TASK DESCRIPTION
Each entry should be restated word for word, with all pictures left out.

[Collected data entries]
▬▬▬▬▬▬▬▬▬▬

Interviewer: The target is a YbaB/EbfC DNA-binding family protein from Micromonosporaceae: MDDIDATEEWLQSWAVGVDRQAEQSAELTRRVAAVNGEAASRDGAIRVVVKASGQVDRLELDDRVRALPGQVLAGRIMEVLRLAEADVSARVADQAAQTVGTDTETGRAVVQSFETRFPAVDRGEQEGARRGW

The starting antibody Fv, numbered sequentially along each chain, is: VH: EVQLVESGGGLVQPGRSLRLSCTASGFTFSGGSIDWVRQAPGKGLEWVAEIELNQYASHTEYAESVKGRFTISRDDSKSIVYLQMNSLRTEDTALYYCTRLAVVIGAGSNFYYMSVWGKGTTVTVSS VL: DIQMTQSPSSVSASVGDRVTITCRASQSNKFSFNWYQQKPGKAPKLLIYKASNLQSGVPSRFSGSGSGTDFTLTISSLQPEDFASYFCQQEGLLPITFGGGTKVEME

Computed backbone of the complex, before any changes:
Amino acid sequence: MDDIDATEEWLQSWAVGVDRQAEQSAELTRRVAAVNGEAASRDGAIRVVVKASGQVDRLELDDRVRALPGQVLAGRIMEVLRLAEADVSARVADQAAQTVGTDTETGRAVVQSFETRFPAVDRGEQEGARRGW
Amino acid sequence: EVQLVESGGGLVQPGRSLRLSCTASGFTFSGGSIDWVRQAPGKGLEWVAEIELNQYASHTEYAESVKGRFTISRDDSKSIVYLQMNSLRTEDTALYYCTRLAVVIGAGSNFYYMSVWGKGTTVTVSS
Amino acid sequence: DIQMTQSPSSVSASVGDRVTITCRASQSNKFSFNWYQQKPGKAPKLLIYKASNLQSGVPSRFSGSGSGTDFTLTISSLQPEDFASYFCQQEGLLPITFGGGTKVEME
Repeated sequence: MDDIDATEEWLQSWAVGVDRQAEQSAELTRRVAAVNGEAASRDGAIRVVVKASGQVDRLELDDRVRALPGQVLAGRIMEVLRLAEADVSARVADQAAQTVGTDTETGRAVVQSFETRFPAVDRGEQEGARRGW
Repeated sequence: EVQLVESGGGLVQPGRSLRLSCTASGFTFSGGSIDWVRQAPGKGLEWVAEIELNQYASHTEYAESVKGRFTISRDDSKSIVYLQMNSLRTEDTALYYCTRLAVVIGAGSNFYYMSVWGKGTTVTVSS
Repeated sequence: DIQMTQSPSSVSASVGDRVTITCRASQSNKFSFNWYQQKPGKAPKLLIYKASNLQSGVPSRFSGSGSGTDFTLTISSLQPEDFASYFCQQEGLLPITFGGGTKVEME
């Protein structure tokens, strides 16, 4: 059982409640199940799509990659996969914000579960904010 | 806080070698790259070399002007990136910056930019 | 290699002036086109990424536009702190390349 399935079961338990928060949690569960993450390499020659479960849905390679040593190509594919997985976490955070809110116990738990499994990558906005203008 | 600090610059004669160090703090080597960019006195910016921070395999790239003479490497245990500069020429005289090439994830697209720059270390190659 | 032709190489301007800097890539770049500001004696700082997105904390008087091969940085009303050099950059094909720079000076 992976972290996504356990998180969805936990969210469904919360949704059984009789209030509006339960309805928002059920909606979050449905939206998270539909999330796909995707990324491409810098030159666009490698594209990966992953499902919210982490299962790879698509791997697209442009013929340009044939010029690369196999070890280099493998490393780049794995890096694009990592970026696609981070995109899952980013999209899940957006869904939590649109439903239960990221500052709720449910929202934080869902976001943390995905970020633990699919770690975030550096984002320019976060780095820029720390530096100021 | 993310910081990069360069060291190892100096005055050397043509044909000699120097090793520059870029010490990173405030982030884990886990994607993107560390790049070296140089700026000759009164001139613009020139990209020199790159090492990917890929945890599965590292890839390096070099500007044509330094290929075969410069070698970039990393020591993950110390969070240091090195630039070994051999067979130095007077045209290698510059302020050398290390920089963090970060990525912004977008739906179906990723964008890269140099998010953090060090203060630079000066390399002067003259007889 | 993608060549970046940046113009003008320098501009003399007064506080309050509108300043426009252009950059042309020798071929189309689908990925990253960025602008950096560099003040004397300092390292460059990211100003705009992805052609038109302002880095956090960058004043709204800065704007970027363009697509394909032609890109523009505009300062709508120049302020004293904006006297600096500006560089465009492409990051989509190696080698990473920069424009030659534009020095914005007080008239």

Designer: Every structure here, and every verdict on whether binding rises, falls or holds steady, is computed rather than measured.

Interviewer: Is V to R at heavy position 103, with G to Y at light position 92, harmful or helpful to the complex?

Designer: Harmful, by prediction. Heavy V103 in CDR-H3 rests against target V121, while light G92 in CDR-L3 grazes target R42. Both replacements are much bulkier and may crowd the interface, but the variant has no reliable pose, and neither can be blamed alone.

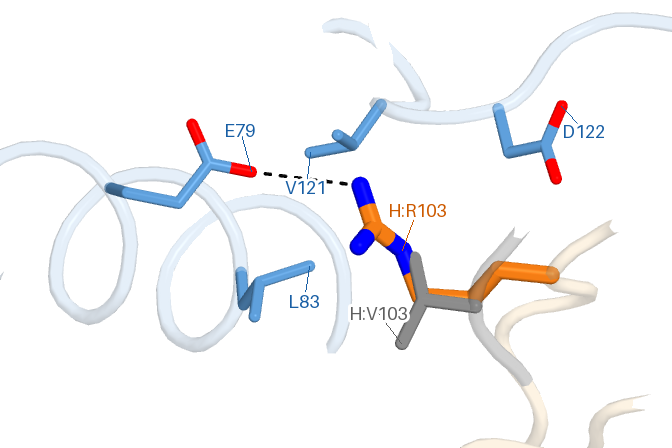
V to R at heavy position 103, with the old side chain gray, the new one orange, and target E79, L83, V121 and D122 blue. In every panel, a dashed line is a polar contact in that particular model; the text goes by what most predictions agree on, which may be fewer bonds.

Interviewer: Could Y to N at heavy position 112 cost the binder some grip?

▬▬▬▬▬▬▬▬▬▬

EXERCISE ANSWER
Interviewer: The target is a YbaB/EbfC DNA-binding family protein from Micromonosporaceae: MDDIDATEEWLQSWAVGVDRQAEQSAELTRRVAAVNGEAASRDGAIRVVVKASGQVDRLELDDRVRALPGQVLAGRIMEVLRLAEADVSARVADQAAQTVGTDTETGRAVVQSFETRFPAVDRGEQEGARRGW

The starting antibody Fv, numbered sequentially along each chain, is: VH: EVQLVESGGGLVQPGRSLRLSCTASGFTFSGGSIDWVRQAPGKGLEWVAEIELNQYASHTEYAESVKGRFTISRDDSKSIVYLQMNSLRTEDTALYYCTRLAVVIGAGSNFYYMSVWGKGTTVTVSS VL: DIQMTQSPSSVSASVGDRVTITCRASQSNKFSFNWYQQKPGKAPKLLIYKASNLQSGVPSRFSGSGSGTDFTLTISSLQPEDFASYFCQQEGLLPITFGGGTKVEME

Computed backbone of the complex, before any changes:
Amino acid sequence: MDDIDATEEWLQSWAVGVDRQAEQSAELTRRVAAVNGEAASRDGAIRVVVKASGQVDRLELDDRVRALPGQVLAGRIMEVLRLAEADVSARVADQAAQTVGTDTETGRAVVQSFETRFPAVDRGEQEGARRGW
Amino acid sequence: EVQLVESGGGLVQPGRSLRLSCTASGFTFSGGSIDWVRQAPGKGLEWVAEIELNQYASHTEYAESVKGRFTISRDDSKSIVYLQMNSLRTEDTALYYCTRLAVVIGAGSNFYYMSVWGKGTTVTVSS
Amino acid sequence: DIQMTQSPSSVSASVGDRVTITCRASQSNKFSFNWYQQKPGKAPKLLIYKASNLQSGVPSRFSGSGSGTDFTLTISSLQPEDFASYFCQQEGLLPITFGGGTKVEME
Repeated sequence: MDDIDATEEWLQSWAVGVDRQAEQSAELTRRVAAVNGEAASRDGAIRVVVKASGQVDRLELDDRVRALPGQVLAGRIMEVLRLAEADVSARVADQAAQTVGTDTETGRAVVQSFETRFPAVDRGEQEGARRGW
Repeated sequence: EVQLVESGGGLVQPGRSLRLSCTASGFTFSGGSIDWVRQAPGKGLEWVAEIELNQYASHTEYAESVKGRFTISRDDSKSIVYLQMNSLRTEDTALYYCTRLAVVIGAGSNFYYMSVWGKGTTVTVSS
Repeated sequence: DIQMTQSPSSVSASVGDRVTITCRASQSNKFSFNWYQQKPGKAPKLLIYKASNLQSGVPSRFSGSGSGTDFTLTISSLQPEDFASYFCQQEGLLPITFGGGTKVEME
């Protein structure tokens, strides 16, 4: 059982409640199940799509990659996969914000579960904010 | 806080070698790259070399002007990136910056930019 | 290699002036086109990424536009702190390349 399935079961338990928060949690569960993450390499020659479960849905390679040593190509594919997985976490955070809110116990738990499994990558906005203008 | 600090610059004669160090703090080597960019006195910016921070395999790239003479490497245990500069020429005289090439994830697209720059270390190659 | 032709190489301007800097890539770049500001004696700082997105904390008087091969940085009303050099950059094909720079000076 992976972290996504356990998180969805936990969210469904919360949704059984009789209030509006339960309805928002059920909606979050449905939206998270539909999330796909995707990324491409810098030159666009490698594209990966992953499902919210982490299962790879698509791997697209442009013929340009044939010029690369196999070890280099493998490393780049794995890096694009990592970026696609981070995109899952980013999209899940957006869904939590649109439903239960990221500052709720449910929202934080869902976001943390995905970020633990699919770690975030550096984002320019976060780095820029720390530096100021 | 993310910081990069360069060291190892100096005055050397043509044909000699120097090793520059870029010490990173405030982030884990886990994607993107560390790049070296140089700026000759009164001139613009020139990209020199790159090492990917890929945890599965590292890839390096070099500007044509330094290929075969410069070698970039990393020591993950110390969070240091090195630039070994051999067979130095007077045209290698510059302020050398290390920089963090970060990525912004977008739906179906990723964008890269140099998010953090060090203060630079000066390399002067003259007889 | 993608060549970046940046113009003008320098501009003399007064506080309050509108300043426009252009950059042309020798071929189309689908990925990253960025602008950096560099003040004397300092390292460059990211100003705009992805052609038109302002880095956090960058004043709204800065704007970027363009697509394909032609890109523009505009300062709508120049302020004293904006006297600096500006560089465009492409990051989509190696080698990473920069424009030659534009020095914005007080008239």

Designer: Every structure here, and every verdict on whether binding rises, falls or holds steady, is computed rather than measured.

Interviewer: Is V to R at heavy position 103, with G to Y at light position 92, harmful or helpful to the complex?

Designer: Harmful, by prediction. Heavy V103 in CDR-H3 rests against target V121, while light G92 in CDR-L3 grazes target R42. Both replacements are much bulkier and may crowd the interface, but the variant has no reliable pose, and neither can be blamed alone.

V to R at heavy position 103, with the old side chain gray, the new one orange, and target E79, L83, V121 and D122 blue. In every panel, a dashed line is a polar contact in that particular model; the text goes by what most predictions agree on, which may be fewer bonds.

Interviewer: Could Y to N at heavy position 112 cost the binder some grip?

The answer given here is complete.